#### TASK INSTRUCTIONS
One part of the entries below is wanted: the lines from the one containing "Numbering is sequential" through the one containing "In CDR3, Arg107". Write those out exactly and nothing else.
─── MATERIAL TO PROCESS ───
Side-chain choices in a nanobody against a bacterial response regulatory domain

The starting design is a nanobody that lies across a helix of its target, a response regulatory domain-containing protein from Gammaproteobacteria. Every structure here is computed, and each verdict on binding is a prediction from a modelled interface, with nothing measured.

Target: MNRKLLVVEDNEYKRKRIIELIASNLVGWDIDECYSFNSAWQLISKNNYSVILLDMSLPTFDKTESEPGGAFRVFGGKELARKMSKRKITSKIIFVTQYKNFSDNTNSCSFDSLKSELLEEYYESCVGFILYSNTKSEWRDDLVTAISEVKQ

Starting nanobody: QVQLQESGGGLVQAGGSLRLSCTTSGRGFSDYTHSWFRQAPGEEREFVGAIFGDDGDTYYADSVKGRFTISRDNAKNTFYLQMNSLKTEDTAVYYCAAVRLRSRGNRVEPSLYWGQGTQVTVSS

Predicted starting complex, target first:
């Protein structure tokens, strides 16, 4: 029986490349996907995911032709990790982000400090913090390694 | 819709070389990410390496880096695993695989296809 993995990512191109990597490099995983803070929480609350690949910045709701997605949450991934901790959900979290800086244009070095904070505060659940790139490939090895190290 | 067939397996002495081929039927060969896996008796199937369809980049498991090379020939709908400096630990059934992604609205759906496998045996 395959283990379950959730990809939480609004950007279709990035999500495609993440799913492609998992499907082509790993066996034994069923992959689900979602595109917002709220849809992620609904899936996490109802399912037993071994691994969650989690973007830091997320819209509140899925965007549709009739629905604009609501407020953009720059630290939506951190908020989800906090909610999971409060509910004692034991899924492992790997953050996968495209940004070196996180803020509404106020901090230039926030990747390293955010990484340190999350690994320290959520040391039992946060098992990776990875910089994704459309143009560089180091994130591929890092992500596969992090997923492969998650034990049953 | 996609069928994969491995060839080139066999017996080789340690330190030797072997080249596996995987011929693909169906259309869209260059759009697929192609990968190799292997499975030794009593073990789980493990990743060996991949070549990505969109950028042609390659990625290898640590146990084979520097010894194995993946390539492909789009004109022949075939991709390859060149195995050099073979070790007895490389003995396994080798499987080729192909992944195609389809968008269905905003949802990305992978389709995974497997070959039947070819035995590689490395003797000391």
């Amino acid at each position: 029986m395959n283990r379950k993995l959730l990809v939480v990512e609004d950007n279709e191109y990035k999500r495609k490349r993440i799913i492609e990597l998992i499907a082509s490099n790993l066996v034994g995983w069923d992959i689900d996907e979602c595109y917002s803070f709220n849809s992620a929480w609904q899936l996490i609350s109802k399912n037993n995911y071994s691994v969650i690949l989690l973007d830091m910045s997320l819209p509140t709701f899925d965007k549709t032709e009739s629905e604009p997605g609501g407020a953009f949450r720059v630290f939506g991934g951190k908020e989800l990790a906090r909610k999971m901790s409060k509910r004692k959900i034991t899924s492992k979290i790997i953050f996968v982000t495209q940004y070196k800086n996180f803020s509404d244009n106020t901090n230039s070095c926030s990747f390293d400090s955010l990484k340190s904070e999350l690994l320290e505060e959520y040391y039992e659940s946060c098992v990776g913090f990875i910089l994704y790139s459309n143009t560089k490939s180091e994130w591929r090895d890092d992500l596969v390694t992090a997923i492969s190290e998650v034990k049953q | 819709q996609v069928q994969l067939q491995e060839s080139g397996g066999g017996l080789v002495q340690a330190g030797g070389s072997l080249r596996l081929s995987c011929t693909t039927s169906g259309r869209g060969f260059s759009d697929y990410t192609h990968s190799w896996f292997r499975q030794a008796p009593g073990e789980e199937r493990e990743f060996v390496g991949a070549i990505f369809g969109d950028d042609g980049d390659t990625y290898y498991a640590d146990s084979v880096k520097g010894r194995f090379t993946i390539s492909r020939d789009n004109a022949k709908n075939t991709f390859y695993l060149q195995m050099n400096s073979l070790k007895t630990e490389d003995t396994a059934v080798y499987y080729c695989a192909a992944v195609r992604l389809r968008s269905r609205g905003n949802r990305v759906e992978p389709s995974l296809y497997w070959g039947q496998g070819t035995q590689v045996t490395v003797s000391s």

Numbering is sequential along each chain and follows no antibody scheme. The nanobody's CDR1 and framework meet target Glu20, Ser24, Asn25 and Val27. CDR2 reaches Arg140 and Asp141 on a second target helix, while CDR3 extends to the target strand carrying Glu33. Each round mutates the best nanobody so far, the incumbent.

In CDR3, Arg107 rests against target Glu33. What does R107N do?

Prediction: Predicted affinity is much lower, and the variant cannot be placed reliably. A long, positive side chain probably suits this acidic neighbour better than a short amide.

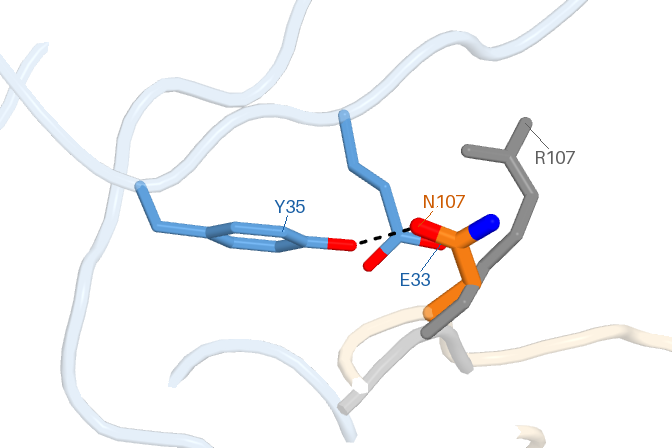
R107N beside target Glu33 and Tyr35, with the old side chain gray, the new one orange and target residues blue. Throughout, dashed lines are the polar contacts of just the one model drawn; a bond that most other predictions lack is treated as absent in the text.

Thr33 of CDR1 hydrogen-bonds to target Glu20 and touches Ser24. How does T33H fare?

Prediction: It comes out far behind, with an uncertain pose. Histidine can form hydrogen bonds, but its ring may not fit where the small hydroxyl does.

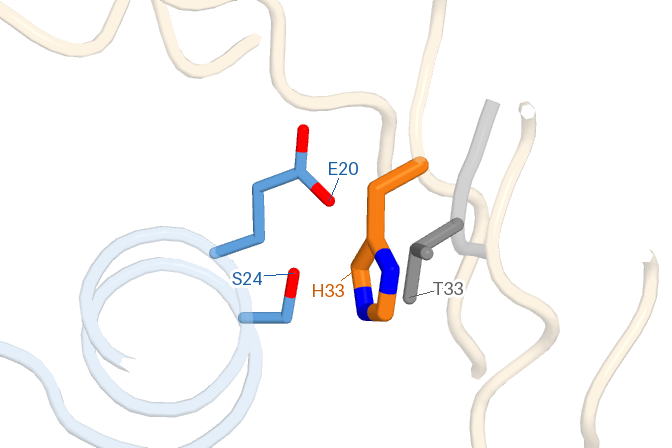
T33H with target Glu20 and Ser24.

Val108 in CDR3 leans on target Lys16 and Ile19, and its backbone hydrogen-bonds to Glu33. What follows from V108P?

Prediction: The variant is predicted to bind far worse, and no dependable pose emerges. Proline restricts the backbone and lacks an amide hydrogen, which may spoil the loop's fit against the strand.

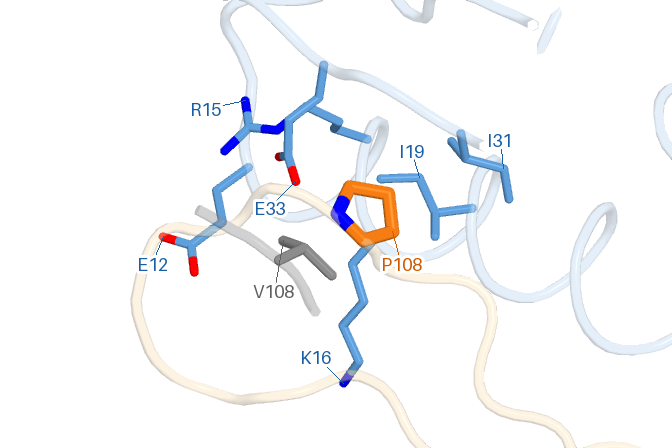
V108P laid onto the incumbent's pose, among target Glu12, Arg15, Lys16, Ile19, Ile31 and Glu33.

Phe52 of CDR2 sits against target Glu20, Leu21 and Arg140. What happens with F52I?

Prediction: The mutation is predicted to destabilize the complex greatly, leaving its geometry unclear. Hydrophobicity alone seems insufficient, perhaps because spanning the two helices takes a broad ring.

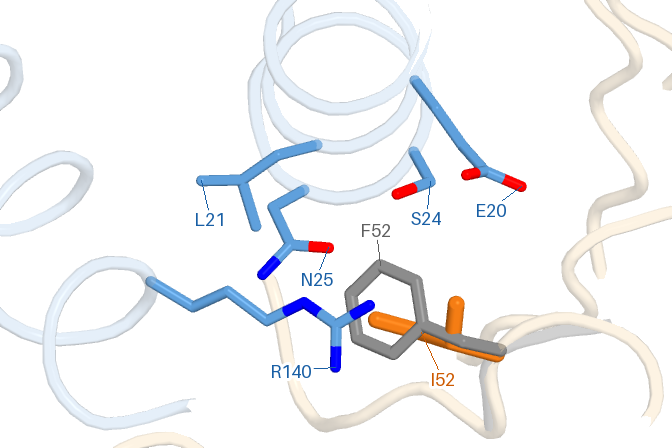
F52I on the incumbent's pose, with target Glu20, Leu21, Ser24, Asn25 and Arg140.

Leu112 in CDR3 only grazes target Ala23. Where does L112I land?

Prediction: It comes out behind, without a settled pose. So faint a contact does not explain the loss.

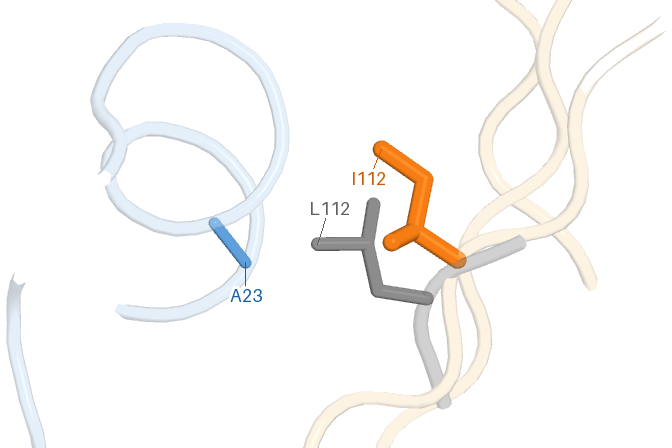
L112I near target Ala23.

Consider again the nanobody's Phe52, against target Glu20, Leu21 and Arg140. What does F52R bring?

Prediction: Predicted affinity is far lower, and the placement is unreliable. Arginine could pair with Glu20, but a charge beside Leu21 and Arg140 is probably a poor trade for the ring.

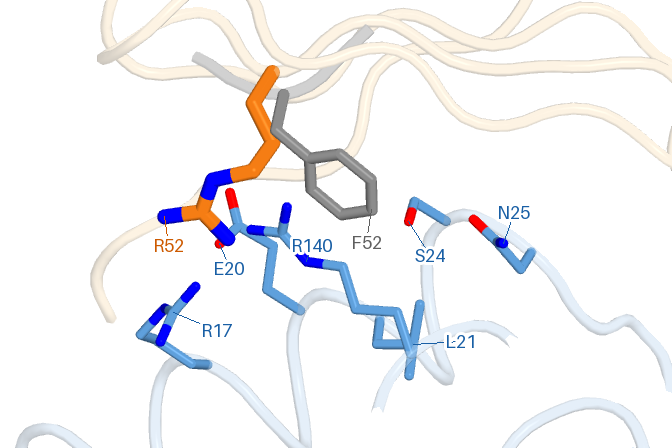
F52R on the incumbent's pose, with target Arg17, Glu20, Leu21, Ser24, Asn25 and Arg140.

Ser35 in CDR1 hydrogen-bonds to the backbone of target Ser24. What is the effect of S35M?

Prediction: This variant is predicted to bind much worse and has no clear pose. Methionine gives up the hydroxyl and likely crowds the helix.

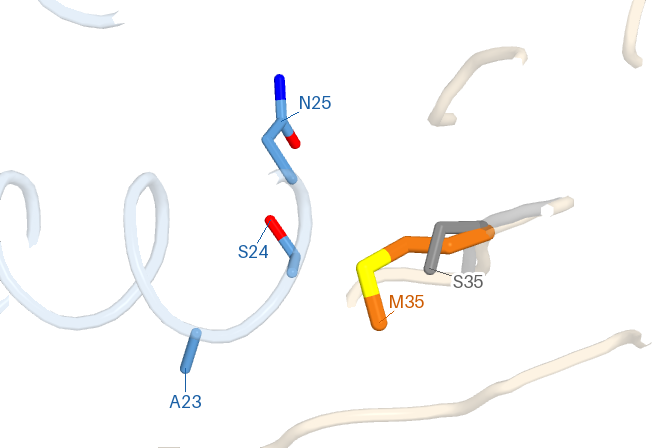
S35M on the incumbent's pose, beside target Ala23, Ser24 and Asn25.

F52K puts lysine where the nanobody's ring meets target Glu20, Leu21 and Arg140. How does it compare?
───
#### SOLVED PROBLEM
Numbering is sequential along each chain and follows no antibody scheme. The nanobody's CDR1 and framework meet target Glu20, Ser24, Asn25 and Val27. CDR2 reaches Arg140 and Asp141 on a second target helix, while CDR3 extends to the target strand carrying Glu33. Each round mutates the best nanobody so far, the incumbent.

In CDR3, Arg107 rests against target Glu33. What does R107N do?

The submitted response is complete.